Mas para além de tudo isto, há a questão humana. O que eu não consigo entender é que por maior que seja a falta de condições de trabalho, o lado humano não seja considerado. Que se esqueça que as pessoas que vão ao hospital são as mais vulneráveis de todas, e se encontram em situação de extrema fragilidade física e emocional. Assim, por maior que seja o volume de trabalho e o stress, é impensável que se deixe as pessoas horas a fio num canto qualquer à espera de ser atendidas, sem uma palavra, um gesto de atenção ou de cuidado, um simples olhar.
Mais confusão ainda me fazem as diferenças gritantes e antagónicas entre diferentes hospitais públicos.
Por motivos que não vêm ao caso, tenho frequentado nos últimos tempos com relativa regularidade os serviços de urgência do Hospital Amadora-Sintra e o que tenho assistido e vivido por lá é impossível de descrever em palavras. Diria que está próximo do que pode ser, para mim, uma "descida aos infernos". Mas para além da sobrelotação, da confusão e da agitação generalizadas, da falta de condições aos mais diversos níveis, - que vão desde não haver sequer uma cadeira para os acompanhantes dos doentes que estão nas urgências e que são obrigados a ficar horas infinitas de pé, à desatenção total aos doentes que esperam sabe Deus quanto tempo, apenas para ser atendidos, - o que mais me impressiona é a forma como as pessoas são tratadas, ou antes, "destratadas", pela quase esmagadora maioria dos profissionais que ali trabalham e que incluem médicos, enfermeiros, auxiliares, administrativos, seguranças, até: não ouvem as pessoas, não lhes dirigem a palavra, nem o olhar, e funcionam como se tudo aquilo fosse uma tremenda chatice. Com excepções, naturalmente, mas muito poucas. Enfim, já lá estive meia dúzia de vezes e aquilo a que assisti é verdadeiramente inconcebível.
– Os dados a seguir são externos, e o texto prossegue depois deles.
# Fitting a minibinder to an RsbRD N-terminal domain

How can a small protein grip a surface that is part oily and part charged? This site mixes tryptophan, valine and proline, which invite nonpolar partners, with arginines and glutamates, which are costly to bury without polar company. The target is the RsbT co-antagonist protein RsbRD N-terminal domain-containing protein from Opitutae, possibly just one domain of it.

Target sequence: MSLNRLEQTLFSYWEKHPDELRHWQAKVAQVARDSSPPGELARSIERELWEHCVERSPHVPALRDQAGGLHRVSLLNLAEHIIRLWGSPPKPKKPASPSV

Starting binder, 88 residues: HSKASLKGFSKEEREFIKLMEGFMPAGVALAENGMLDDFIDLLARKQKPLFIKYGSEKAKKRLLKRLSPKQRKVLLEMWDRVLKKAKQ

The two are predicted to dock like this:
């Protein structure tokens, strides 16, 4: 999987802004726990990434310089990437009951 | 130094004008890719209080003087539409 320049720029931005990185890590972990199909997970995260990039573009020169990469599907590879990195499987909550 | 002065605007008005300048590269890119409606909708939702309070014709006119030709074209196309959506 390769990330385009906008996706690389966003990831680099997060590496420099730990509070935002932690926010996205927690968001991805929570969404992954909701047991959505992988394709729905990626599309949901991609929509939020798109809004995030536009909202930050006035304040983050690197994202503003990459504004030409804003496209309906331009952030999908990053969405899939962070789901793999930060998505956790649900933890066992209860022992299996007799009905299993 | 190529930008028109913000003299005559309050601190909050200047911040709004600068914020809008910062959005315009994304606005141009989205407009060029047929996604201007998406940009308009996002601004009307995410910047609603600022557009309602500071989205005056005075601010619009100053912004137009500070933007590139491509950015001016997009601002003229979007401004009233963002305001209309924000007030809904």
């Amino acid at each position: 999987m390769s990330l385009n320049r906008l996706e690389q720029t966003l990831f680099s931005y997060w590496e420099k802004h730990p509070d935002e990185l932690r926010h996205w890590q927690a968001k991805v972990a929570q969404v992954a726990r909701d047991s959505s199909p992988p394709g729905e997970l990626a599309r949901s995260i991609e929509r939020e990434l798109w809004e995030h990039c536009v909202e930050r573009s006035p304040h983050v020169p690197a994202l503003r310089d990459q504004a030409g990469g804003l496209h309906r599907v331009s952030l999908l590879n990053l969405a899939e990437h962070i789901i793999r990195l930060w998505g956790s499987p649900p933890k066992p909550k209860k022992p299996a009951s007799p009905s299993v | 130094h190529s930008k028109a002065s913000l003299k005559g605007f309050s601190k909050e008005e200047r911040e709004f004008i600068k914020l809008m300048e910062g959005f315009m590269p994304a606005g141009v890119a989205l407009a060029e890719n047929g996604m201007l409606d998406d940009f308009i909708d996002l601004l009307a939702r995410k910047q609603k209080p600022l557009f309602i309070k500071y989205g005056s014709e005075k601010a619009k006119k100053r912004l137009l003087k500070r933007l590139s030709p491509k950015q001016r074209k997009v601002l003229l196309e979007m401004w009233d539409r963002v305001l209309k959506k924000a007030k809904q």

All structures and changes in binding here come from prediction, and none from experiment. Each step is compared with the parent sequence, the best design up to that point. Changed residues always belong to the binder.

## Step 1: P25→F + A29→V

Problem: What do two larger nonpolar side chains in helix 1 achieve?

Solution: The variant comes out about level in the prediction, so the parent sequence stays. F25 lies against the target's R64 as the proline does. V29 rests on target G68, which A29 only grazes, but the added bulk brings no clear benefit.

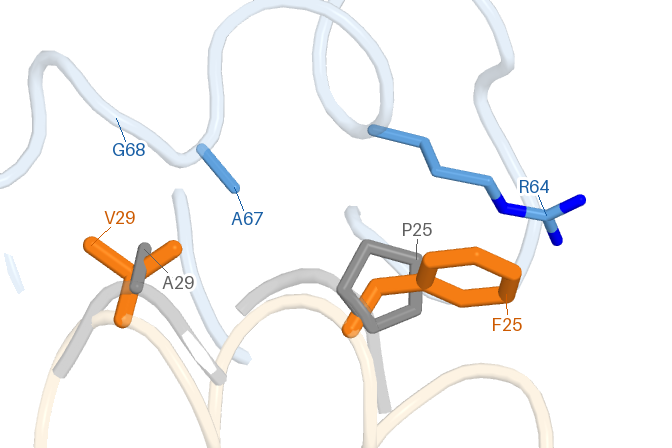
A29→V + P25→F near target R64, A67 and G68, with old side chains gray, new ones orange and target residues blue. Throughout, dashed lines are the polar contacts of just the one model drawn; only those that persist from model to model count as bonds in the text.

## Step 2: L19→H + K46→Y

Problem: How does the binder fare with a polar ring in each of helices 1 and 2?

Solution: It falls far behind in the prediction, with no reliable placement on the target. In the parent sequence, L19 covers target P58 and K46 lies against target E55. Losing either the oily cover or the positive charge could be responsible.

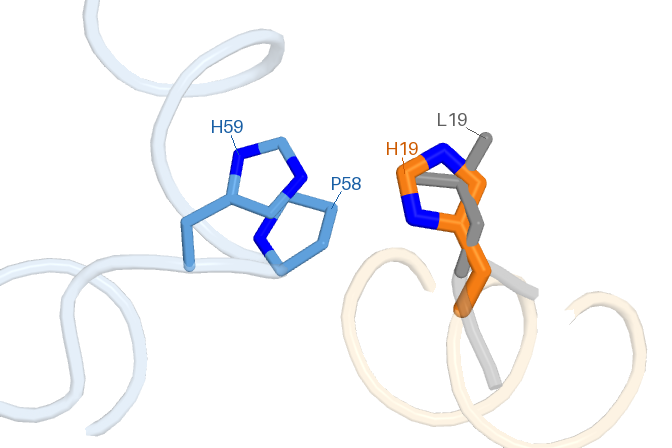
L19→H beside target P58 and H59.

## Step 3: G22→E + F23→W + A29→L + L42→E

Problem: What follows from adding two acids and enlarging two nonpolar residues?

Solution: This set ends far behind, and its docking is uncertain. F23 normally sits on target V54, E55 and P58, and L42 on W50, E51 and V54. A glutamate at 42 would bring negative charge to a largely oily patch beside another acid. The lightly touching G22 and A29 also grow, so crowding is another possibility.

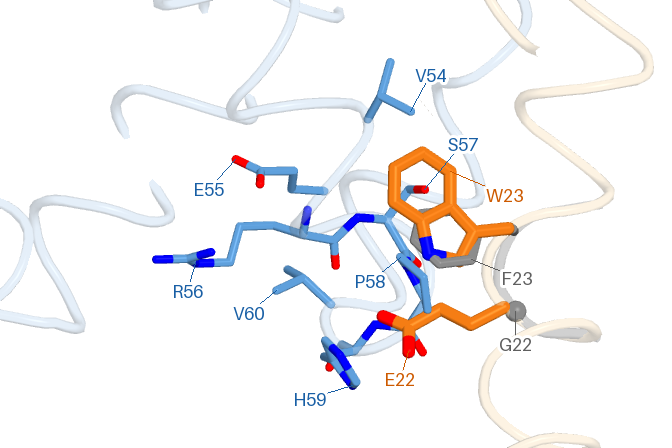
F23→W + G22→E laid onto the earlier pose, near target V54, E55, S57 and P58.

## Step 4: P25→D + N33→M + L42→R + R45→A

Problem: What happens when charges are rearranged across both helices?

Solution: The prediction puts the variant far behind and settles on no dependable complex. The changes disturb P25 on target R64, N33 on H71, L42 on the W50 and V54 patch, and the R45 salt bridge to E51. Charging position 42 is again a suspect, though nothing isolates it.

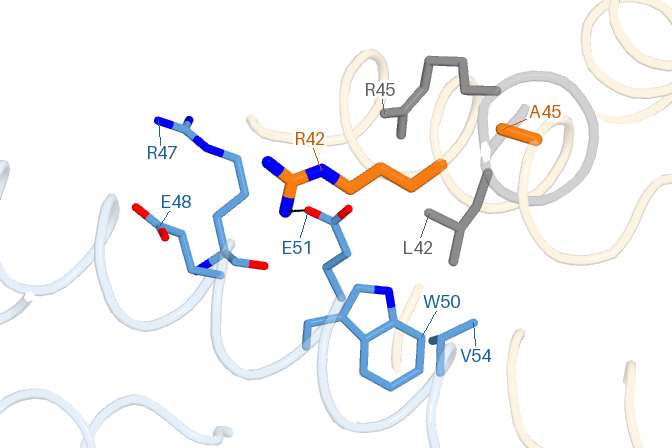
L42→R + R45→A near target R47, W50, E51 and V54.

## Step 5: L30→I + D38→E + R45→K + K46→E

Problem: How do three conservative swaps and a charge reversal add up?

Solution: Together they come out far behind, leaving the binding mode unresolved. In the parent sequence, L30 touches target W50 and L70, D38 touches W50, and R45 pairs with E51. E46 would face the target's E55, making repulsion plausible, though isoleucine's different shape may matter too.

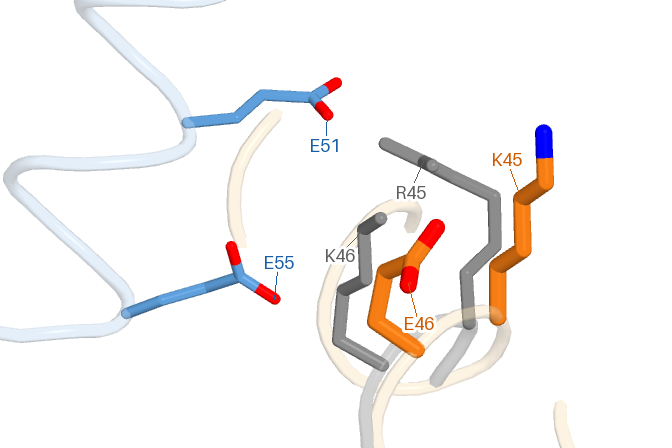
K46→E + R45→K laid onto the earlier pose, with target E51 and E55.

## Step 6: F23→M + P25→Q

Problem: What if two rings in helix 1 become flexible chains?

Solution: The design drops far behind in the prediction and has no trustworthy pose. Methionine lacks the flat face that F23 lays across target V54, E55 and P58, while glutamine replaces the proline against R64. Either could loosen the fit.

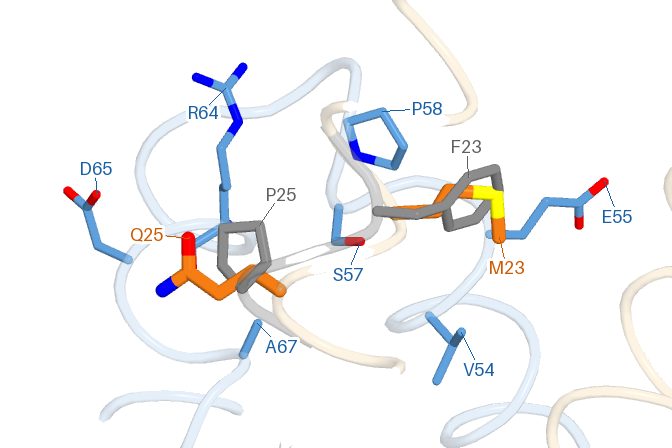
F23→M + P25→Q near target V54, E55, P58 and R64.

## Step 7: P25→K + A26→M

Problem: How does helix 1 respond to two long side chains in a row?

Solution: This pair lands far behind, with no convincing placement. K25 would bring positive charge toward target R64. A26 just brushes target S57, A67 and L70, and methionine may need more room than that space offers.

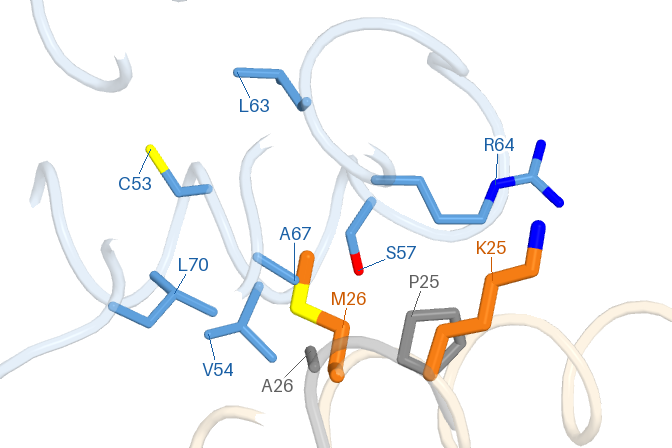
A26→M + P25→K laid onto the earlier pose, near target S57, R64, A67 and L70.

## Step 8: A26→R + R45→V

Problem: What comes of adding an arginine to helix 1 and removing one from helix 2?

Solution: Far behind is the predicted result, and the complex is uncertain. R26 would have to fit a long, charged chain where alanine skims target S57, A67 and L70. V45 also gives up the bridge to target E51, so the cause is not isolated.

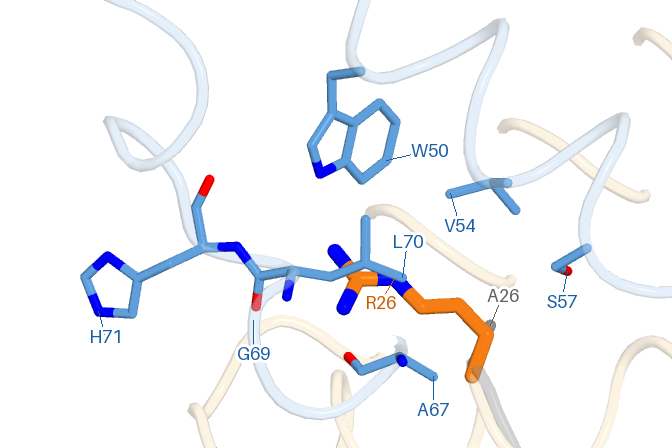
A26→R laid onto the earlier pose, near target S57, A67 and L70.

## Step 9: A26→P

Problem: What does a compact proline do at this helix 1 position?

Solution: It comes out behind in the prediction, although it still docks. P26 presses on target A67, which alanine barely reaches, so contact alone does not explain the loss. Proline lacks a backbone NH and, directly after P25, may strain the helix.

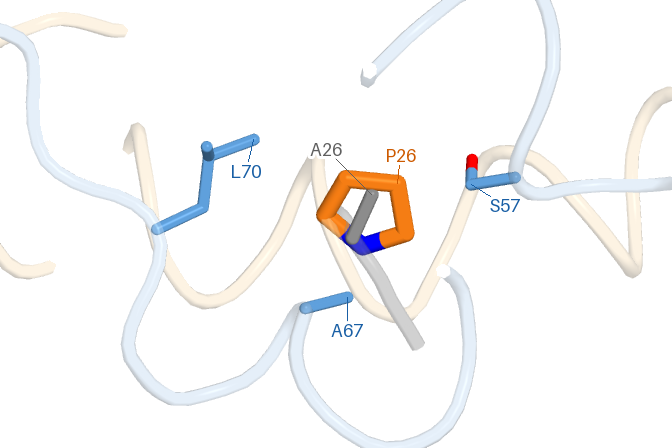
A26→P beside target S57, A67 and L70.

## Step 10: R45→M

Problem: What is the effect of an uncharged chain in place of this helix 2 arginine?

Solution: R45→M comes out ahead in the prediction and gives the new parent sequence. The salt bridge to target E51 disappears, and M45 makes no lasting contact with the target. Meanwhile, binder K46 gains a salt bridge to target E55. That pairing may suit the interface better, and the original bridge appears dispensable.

Ora, no último fim de semana, e perante a necessidade de nova deslocação às urgências, deu-se a "feliz" casualidade de este hospital estar demasiado sobrecarregado e os doentes serem, por isso, deslocados para outros serviços de urgência. Pude, deste modo, conhecer o atendimento do Hospital de São Francisco Xavier, que seria sempre a minha primeira escolha, caso me fosse permitido optar pelo que mais desejo.
Na verdade, parecia que estava noutro país. A diferença entre um e outro é tão antagónica como a diferença entre o mundo civilizado e a selva. Aqui, apesar da confusão e da sobrelotação, que também existia, as pessoas eram tratadas com a humanidade que se esperaria que houvesse sempre, e independentemente do tempo que tinham de aguardar, não estavam "abandonadas a um canto", mas antes permanentemente cuidadas por todos os profissionais que ali trabalham, sempre com palavras amáveis, paciência, sorrisos, atenção. E com a dignidade que deveria ser obrigatória em todo o lado.
Parece-me pois muito estranho que dois hospitais públicos, que pertencem ao mesmo Serviço Nacional de Saúde, do mesmo país, possam funcionar de modo tão diametralmente oposto. Mas o que é ainda mais revoltante é que a pessoa que é conduzida ao hospital através de uma ambulância do INEM não possa escolher o hospital onde prefere ser atendida, e tenha de se sujeitar ao que pertence à sua "área", a qual não tem sequer em conta o hospital que fica mais próximo em termos de distância quilométrica, mas sim o concelho onde se está.
Nada disto faz sentido, nem o facto de não nos restar mais do que "rezar a todos os santinhos" para que da próxima vez que seja necessário ir à urgência haja novo "plano de contingência", que é a única maneira de "fugir" do que não se quer, e poder ser atendido como se espera e se merece.
Inacreditável!...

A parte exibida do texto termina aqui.